我们静静看着他俯身,小心翼翼将姑娘抱起,动作轻柔珍重,分寸尽礼,温柔得不像话。
相识数载,我们从未见过他对谁这般小心翼翼、珍视至极。
席间闲谈,听闻姑娘天生腿疾,十六年求医无果,终身困于小楼。我们皆心生惋惜,唯独唐知予认真把脉,而后语出惊人——可治。
所有人都已然认命的顽疾,他偏要执意一试。
下一刻,他便坦然与我们商议,让我们四人先行前往白帝城游历,他独自留下,为乔姑娘调理诊治。
我们心中早已通透。
哪里是病症难得,分明是心上人难得。
白帝城云海壮阔,山河万里,可在他眼中,皆不如小楼窗边的一抹倩影。
我们欣然应允,故意成全他的心意,笑着独自上路,留他一人,守他的满目温柔。
数月光阴,我们游遍白帝城山水,日日打趣归期,满心好奇,那位清冷医者,究竟会为一人温柔到何种地步。
待我们折返乔家小院,彻底看见了翻天覆地的变化。
从前清冷孤寂的院落,满是温柔烟火气。
昔日淡漠疏离的唐知予,褪去了一身清冷锋芒,日日施针、熬药、配药浴、细心按摩,耐心温柔到极致。
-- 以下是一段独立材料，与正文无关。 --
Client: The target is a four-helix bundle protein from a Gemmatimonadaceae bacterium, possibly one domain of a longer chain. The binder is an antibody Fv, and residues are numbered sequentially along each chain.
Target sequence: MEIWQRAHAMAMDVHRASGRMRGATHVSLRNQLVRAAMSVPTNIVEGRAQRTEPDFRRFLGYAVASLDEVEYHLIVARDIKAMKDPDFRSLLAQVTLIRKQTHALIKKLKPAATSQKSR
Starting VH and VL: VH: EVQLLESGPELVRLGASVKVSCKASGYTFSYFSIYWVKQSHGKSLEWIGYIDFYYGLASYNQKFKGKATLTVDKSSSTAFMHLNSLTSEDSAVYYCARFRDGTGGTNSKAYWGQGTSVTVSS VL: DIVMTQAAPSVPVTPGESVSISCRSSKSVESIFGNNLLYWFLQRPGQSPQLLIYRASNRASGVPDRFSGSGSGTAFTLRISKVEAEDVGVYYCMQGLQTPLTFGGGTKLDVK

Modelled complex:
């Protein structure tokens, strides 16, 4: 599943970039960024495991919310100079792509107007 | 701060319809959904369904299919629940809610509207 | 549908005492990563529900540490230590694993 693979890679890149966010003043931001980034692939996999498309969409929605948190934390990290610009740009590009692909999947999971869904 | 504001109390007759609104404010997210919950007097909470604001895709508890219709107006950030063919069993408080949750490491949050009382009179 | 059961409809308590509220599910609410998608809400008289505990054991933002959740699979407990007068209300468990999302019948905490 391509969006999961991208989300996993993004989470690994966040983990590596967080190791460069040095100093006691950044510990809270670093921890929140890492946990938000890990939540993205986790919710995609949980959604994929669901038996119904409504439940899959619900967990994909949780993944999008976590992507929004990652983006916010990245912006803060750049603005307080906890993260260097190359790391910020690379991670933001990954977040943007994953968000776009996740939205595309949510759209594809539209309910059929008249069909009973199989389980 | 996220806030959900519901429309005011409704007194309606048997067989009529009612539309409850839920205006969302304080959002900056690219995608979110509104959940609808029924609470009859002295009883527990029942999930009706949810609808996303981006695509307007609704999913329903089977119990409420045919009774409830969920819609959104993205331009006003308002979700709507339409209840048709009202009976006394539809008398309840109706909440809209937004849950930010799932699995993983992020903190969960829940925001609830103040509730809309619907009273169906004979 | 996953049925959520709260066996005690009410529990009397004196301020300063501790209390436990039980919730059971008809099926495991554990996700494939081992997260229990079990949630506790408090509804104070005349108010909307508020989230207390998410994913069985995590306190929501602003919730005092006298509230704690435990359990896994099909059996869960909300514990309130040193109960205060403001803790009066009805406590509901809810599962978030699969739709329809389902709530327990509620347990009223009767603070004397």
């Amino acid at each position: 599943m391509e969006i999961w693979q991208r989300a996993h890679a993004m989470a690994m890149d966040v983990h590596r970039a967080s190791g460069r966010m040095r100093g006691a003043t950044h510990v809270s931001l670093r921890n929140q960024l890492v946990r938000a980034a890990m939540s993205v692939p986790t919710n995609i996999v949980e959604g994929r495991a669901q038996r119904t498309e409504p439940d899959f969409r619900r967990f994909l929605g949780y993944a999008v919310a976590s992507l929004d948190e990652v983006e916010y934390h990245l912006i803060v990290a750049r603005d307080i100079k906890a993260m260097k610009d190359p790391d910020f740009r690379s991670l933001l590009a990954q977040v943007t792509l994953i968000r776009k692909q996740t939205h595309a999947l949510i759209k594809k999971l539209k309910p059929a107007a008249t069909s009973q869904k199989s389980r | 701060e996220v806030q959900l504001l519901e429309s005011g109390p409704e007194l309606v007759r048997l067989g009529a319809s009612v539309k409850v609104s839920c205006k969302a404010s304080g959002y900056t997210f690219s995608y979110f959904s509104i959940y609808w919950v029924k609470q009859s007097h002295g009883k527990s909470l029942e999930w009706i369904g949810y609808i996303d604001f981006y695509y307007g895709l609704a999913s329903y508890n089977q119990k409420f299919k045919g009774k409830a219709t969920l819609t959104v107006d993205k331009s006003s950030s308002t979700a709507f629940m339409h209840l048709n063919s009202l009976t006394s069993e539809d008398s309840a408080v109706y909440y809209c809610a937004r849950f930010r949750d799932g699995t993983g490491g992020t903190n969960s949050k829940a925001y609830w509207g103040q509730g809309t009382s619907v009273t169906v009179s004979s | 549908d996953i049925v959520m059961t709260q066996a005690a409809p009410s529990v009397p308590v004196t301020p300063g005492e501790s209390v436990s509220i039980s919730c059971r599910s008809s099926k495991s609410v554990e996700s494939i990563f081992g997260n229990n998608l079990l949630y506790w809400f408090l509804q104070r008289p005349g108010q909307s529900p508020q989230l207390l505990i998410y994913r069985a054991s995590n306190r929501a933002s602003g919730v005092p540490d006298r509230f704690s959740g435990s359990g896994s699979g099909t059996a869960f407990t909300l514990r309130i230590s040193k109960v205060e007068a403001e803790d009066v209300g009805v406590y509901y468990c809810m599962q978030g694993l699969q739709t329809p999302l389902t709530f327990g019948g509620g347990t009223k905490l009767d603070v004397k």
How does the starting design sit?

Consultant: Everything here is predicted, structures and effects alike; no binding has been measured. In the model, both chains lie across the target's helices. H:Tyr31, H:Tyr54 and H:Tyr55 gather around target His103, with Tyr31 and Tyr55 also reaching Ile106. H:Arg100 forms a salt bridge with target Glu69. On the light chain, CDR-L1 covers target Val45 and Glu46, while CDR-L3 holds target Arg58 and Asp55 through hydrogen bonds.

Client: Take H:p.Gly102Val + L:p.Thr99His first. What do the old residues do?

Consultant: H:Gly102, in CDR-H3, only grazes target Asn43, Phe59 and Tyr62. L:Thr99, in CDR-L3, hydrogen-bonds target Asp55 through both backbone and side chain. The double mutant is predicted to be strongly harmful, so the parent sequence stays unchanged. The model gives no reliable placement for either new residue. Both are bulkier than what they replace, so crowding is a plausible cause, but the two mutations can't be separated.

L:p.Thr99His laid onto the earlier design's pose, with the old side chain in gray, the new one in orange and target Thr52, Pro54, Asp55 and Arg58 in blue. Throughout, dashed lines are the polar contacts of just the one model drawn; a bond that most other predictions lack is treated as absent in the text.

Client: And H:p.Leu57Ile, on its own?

他事事周全,怕药苦便日日备蜜饯,怕她羞怯便恪守分寸,朝夕陪伴,寸心温柔,尽数给了那位乔姑娘。
我们旁观日久,看得真切。
不是医者救人的责任,是少年心悦一人的深情。
一晃时间已过了数月,我们从白帝城归来,庭院树下,他推着姑娘的轮椅,低声细语,温柔告白。
那是我们从未见过的、属于唐知予的滚烫温柔。
他心悦她,始于初见,陷于朝夕,藏于心底,从未宣之于口,却处处皆是偏爱。
时光辗转,奇迹终至。
后来,我们听闻,我们去白帝城游记数月,唐知予为乔姑娘做的许多,困于轮椅十六年的姑娘,终是稳稳站在了阳光之下。
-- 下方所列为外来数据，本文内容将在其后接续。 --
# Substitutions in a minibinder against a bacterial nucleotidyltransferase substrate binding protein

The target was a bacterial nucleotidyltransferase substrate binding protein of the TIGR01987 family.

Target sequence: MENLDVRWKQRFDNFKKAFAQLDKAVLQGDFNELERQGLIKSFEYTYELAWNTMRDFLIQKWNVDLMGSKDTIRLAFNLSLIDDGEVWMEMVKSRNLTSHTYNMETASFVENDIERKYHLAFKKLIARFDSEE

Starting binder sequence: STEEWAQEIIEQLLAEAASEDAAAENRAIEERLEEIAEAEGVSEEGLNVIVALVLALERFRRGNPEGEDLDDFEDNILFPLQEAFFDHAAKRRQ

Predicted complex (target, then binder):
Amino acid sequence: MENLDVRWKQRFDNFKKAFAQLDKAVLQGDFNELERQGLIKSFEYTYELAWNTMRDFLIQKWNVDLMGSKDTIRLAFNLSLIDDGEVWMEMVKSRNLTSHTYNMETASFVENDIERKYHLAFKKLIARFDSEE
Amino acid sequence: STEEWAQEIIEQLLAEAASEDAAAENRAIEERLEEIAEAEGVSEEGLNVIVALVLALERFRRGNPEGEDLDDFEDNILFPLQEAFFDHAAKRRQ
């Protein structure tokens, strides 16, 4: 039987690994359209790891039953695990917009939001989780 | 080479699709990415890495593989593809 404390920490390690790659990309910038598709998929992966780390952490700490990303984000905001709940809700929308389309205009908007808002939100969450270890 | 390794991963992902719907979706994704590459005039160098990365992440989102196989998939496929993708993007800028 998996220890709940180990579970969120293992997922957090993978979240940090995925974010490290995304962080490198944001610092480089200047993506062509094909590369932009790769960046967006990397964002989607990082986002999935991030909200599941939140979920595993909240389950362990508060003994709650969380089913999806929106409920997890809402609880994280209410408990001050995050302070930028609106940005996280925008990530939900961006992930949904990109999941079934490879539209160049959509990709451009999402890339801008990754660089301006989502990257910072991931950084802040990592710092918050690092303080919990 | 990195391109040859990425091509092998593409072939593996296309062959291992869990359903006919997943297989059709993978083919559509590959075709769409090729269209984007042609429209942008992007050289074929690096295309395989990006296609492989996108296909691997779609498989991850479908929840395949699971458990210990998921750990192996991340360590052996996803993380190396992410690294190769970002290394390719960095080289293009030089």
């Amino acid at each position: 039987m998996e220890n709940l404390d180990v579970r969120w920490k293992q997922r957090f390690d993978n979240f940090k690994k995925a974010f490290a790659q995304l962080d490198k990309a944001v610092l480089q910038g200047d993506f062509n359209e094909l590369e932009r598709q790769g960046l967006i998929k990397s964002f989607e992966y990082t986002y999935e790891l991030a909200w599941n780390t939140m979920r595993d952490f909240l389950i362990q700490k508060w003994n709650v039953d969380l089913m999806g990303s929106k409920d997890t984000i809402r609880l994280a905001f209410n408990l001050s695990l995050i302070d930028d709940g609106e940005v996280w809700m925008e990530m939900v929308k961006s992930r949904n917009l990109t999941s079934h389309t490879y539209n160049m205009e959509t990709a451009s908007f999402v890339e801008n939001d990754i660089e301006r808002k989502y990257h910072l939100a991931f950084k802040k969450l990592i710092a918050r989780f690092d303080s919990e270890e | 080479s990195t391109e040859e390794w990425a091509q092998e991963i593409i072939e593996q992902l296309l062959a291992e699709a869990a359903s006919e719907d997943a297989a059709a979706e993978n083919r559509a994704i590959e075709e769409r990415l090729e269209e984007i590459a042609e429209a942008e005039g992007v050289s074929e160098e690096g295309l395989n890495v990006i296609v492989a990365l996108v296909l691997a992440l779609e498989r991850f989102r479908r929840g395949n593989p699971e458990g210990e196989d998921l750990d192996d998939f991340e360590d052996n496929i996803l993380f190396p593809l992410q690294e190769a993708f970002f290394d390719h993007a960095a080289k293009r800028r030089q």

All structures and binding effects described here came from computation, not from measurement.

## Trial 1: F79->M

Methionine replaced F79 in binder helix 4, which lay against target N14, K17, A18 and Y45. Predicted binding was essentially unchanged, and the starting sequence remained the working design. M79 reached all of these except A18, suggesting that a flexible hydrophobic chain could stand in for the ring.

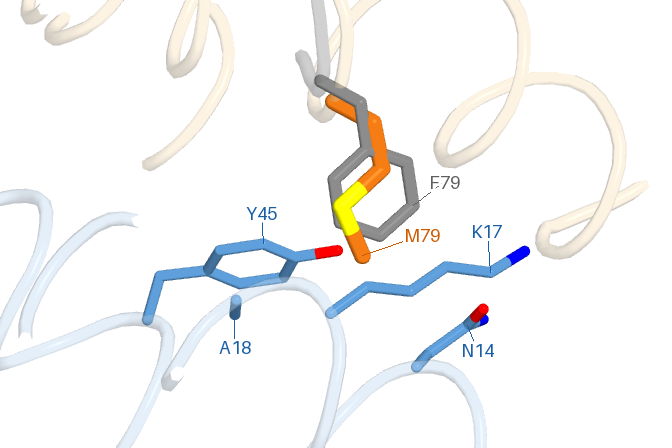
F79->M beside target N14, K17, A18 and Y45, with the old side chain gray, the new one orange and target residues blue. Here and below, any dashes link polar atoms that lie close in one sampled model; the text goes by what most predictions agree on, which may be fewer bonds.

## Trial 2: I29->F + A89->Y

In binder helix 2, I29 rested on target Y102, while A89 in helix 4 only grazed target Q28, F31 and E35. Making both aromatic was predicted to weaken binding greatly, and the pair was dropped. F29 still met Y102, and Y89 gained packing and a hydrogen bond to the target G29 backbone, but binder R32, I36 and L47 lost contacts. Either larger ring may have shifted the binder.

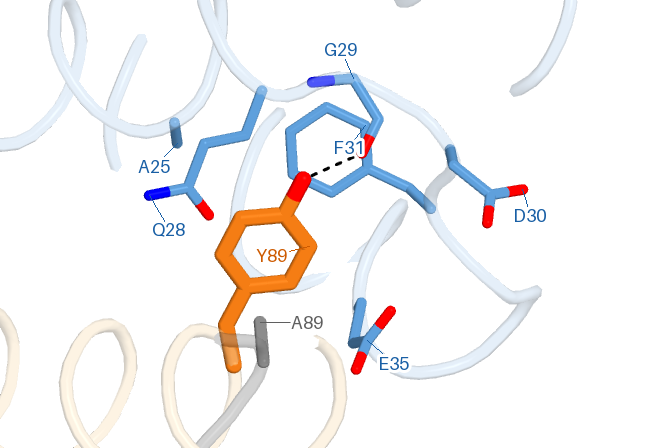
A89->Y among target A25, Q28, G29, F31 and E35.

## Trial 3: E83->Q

我们看着她眼含热泪,羞怯又勇敢,主动扑进唐知予怀中,以身相许,报答深情。
也看着素来沉稳淡然的唐知予,耳尖通红,手足微僵,将满心欢喜尽数藏在温柔相拥里,郑重应下余生相守。
那一刻,我们四人相视浅笑,满心温柔。
世间最好的双向奔赴,大抵便是如此。
她熬过十六年孤寂,终得一人偏爱。
他清冷半生无牵,终遇一人治愈。
后来二人成婚,岁岁缱绻,恩爱圆满。
我们终究知晓——
那日城南胭脂铺的一眼,误了他半生清冷,也成全了他一世圆满。
遍历山河,人间万千,
最值得的停留,从来都是心上人。